Perhaps the most daunting for any potential adopter is taking on a dog that has been found as a stray. Because there is no history, and no name for this dog, people often think taking on a stray is a very risky thing to do.

As we’ve already shown, each dog can act very differently depending on the person they are with, and how that person reacts to them. When you are getting to know a dog that has no history, it’s very tempting to read signals into every little movement they make. If they flinch when you move your arm, you may think they’ve been hit.

We’ve met dogs that we know have never had a bad thing happen to them in their lives, and yet are still instinctively scared of certain movements or sounds. It’s very tempting to get drawn into trying to piece together the history of a dog based on their body language, but you can make many mistakes or even come up with a very convoluted story about your dog based on nothing more than some body language you may have misinterpreted.

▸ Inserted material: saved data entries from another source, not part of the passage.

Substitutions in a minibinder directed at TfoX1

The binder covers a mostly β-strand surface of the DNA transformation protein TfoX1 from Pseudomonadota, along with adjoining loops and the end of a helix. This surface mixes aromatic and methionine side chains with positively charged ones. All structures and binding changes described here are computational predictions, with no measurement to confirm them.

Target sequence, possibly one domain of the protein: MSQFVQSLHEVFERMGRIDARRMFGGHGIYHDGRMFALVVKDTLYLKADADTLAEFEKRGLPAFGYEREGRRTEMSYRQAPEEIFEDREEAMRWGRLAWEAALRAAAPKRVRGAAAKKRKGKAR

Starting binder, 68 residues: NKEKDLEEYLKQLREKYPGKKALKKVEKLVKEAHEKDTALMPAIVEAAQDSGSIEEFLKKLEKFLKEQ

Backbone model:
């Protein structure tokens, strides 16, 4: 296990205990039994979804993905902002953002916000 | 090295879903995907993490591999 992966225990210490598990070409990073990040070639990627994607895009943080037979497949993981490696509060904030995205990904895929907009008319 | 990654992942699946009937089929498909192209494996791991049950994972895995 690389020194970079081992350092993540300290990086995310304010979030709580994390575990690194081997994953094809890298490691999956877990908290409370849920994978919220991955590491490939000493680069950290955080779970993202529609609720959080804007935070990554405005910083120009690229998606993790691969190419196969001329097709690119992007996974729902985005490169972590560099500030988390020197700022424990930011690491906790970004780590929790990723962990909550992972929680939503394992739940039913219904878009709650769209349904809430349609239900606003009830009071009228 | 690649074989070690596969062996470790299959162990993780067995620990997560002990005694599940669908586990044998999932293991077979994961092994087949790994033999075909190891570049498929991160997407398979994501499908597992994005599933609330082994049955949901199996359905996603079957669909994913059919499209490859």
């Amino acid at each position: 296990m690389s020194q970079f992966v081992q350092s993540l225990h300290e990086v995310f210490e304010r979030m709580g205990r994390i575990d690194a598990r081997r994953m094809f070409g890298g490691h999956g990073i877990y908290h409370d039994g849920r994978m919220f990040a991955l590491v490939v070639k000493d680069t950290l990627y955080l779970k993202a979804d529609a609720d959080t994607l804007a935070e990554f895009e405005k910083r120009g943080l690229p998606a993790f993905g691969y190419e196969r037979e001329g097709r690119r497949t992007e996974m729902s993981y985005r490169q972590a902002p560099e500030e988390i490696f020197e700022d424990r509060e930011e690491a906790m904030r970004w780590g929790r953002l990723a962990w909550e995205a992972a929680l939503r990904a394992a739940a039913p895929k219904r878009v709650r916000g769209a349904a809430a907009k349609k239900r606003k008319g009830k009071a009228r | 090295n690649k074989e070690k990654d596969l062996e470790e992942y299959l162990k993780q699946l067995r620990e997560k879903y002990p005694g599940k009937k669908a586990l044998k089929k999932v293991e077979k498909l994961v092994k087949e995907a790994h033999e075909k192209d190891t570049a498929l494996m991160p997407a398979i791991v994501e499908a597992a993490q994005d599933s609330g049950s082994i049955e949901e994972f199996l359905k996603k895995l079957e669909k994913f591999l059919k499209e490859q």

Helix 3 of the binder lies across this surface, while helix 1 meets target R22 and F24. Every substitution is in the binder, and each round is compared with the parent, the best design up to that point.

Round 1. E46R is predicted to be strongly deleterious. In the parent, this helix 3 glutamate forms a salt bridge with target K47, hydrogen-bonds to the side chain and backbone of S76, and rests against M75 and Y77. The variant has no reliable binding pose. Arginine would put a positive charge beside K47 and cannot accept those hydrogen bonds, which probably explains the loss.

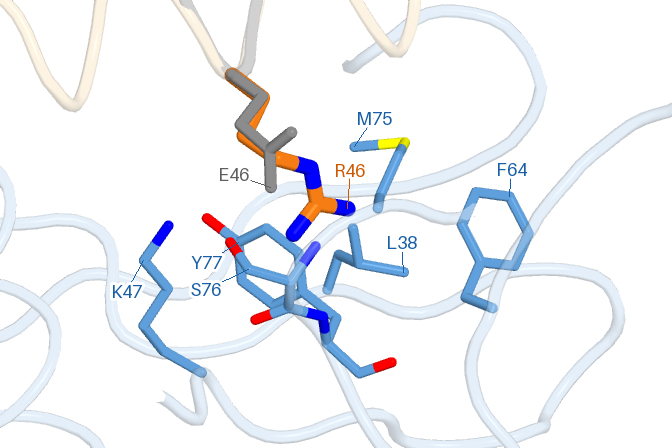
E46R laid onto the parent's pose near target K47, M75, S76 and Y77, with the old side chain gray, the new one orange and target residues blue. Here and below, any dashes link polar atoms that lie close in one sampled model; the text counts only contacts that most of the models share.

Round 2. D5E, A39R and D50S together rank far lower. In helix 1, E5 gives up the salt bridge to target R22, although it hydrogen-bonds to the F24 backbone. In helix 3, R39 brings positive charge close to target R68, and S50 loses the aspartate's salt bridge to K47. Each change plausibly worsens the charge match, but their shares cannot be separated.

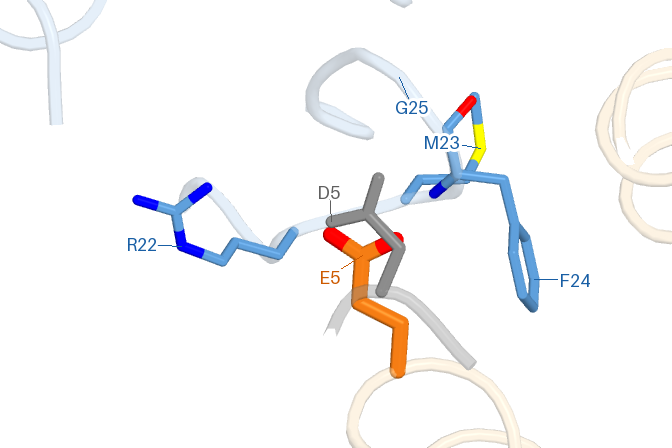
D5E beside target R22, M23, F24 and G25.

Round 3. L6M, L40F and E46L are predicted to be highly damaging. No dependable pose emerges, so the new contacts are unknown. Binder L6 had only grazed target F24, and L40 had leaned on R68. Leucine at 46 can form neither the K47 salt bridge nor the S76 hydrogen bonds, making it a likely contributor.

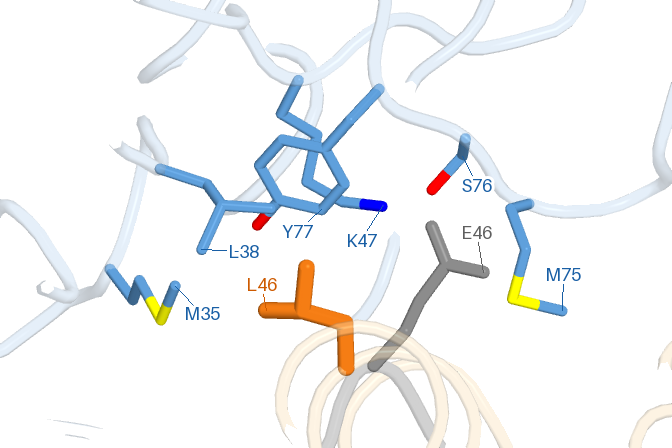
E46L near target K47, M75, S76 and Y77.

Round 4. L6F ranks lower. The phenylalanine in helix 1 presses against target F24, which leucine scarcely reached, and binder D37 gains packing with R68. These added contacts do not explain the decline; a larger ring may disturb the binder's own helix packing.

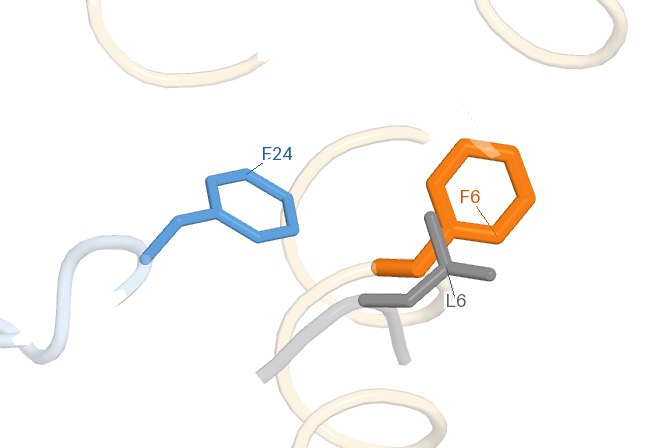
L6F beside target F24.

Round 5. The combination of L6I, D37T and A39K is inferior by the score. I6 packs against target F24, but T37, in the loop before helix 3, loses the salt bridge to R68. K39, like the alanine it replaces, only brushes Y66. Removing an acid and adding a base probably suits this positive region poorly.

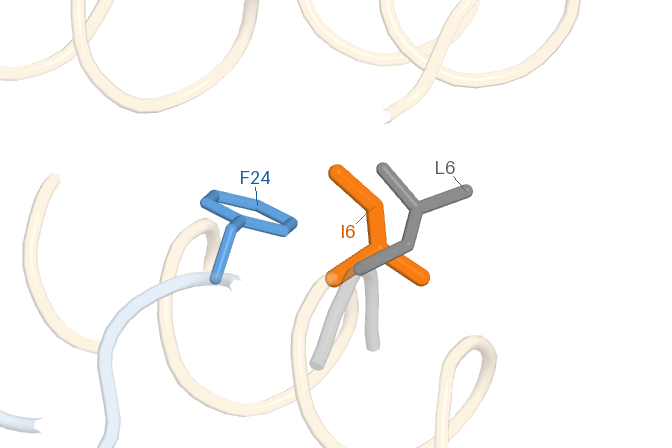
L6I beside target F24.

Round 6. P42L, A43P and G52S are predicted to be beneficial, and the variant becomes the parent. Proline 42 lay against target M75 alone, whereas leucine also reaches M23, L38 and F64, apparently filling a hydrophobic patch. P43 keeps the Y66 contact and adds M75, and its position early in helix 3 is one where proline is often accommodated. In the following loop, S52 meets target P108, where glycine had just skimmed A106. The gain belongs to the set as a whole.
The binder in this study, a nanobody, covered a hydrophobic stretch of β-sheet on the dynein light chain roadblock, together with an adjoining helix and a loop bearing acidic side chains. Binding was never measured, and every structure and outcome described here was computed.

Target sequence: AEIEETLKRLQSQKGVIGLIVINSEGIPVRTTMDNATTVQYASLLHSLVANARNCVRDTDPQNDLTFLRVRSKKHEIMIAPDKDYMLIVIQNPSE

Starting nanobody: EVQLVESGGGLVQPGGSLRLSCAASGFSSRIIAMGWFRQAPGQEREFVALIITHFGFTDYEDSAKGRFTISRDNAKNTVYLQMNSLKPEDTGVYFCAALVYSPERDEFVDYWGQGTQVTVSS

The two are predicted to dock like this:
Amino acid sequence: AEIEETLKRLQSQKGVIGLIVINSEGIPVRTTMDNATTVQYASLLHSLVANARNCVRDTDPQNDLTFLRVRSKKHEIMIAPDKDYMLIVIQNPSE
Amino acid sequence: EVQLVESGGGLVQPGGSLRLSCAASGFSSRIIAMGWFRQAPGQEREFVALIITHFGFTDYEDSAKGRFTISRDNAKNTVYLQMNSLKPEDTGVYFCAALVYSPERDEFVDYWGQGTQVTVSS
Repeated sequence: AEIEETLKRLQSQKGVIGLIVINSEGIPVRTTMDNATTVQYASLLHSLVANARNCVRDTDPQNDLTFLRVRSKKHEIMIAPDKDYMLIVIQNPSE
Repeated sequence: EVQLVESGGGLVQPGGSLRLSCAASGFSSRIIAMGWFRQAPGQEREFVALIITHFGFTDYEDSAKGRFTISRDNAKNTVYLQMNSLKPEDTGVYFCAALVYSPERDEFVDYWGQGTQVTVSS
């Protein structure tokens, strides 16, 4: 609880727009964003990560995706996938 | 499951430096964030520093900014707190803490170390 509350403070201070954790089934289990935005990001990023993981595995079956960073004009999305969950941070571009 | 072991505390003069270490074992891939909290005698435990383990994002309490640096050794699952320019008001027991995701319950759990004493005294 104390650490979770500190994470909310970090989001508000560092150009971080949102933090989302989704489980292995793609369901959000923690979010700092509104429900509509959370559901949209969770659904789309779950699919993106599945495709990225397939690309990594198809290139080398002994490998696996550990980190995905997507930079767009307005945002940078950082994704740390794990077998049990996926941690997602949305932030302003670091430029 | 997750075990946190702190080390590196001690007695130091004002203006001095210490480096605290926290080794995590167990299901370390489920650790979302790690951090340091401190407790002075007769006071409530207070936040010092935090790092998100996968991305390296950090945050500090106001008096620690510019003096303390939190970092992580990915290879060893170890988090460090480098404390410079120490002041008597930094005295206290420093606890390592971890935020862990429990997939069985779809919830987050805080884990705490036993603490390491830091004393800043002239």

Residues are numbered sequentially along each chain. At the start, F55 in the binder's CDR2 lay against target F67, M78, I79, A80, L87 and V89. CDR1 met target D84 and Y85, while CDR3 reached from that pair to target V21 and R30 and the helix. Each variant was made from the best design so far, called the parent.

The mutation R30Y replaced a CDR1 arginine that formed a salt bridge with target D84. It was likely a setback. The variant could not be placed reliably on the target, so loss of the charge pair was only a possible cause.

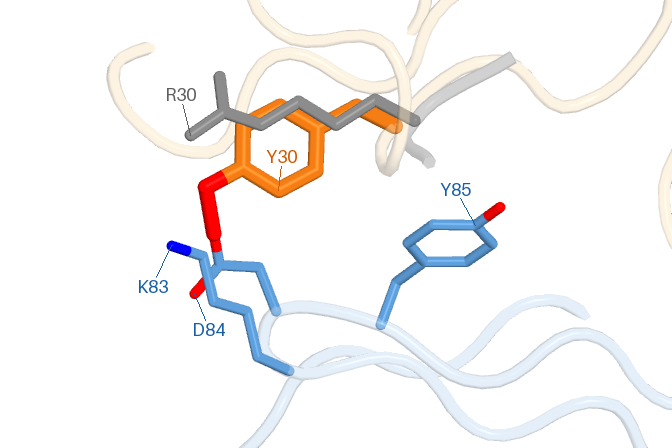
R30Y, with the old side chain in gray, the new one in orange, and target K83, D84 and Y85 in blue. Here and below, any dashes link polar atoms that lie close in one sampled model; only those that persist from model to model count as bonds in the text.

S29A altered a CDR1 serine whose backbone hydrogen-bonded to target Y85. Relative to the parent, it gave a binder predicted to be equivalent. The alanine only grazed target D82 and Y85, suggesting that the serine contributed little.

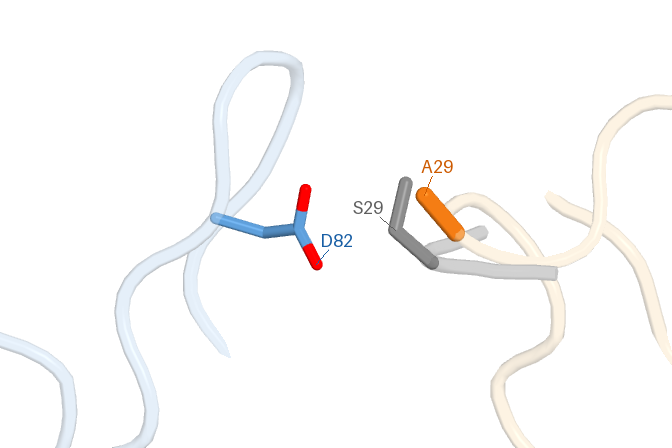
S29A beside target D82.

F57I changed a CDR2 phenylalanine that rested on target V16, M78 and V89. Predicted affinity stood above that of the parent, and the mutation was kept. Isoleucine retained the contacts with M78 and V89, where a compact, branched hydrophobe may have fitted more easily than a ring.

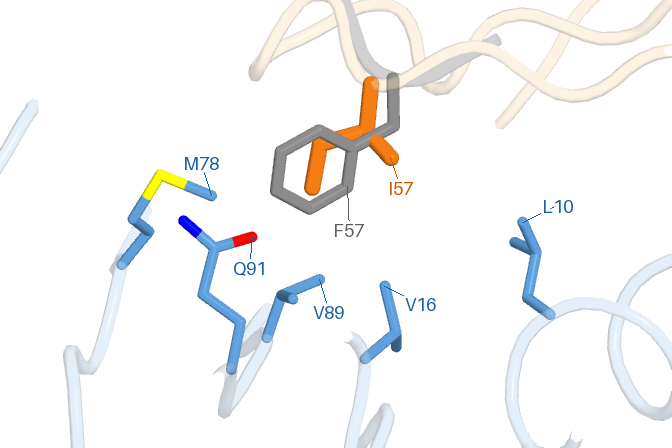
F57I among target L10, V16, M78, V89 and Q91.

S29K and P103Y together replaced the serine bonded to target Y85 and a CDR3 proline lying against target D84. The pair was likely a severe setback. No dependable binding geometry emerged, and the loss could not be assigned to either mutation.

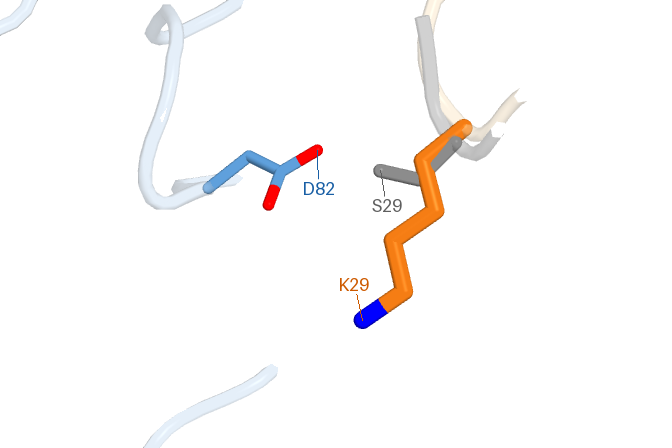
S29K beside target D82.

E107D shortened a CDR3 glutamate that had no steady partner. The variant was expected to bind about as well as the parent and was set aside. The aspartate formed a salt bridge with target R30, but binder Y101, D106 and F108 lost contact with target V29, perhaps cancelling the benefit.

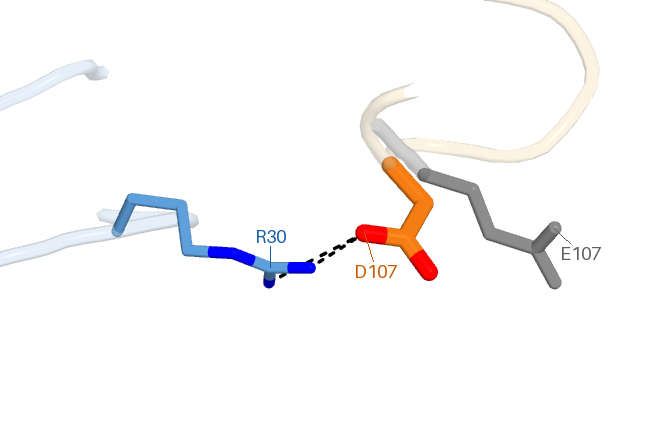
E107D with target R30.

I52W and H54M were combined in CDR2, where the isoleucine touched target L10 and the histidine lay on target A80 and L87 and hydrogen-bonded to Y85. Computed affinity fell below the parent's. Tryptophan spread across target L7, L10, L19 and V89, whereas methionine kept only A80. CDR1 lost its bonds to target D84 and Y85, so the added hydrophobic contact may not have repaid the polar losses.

When you’re working with a dog, and getting to know them, whilst it is important to recognise what movements, signals and sounds make them nervous, try not to read too much into it at the meeting stage. This dog doesn’t know you, and is in a strange situation. They are bound to be a little reticent, and will be checking you out just as much as you are watching them. In many ways, the first few minutes of a first meeting, (no matter the background of the dog) will be a time of feeling out whether this human in front of them can be trusted.

Some owners of rescue dogs spend so much time looking back, worrying about what happened in the dog’s past (that you will never be able to confirm with any certainty) that they forget to enjoy what happening in front of them right now.

Irrespective of what caused a problem or issue, if you don’t know for certain what caused it, then too much guesswork can make things much worse.

When we work with a dog who is hand-shy and scared of a raised hand, the solution is all about making the movement they are scared of much less scary. The end product is that you want them to find your hand movements all have positive consequences.

Again, when we go back to some of the ‘pack leader’ techniques which involve bullying a dog into submission, it’s impossible for those techniques to work with a dog that has been physically abused. It’s the shortest way to guarantee that this dog will see you as a threat, and not trust you.

Always look forward, and work with what you do know.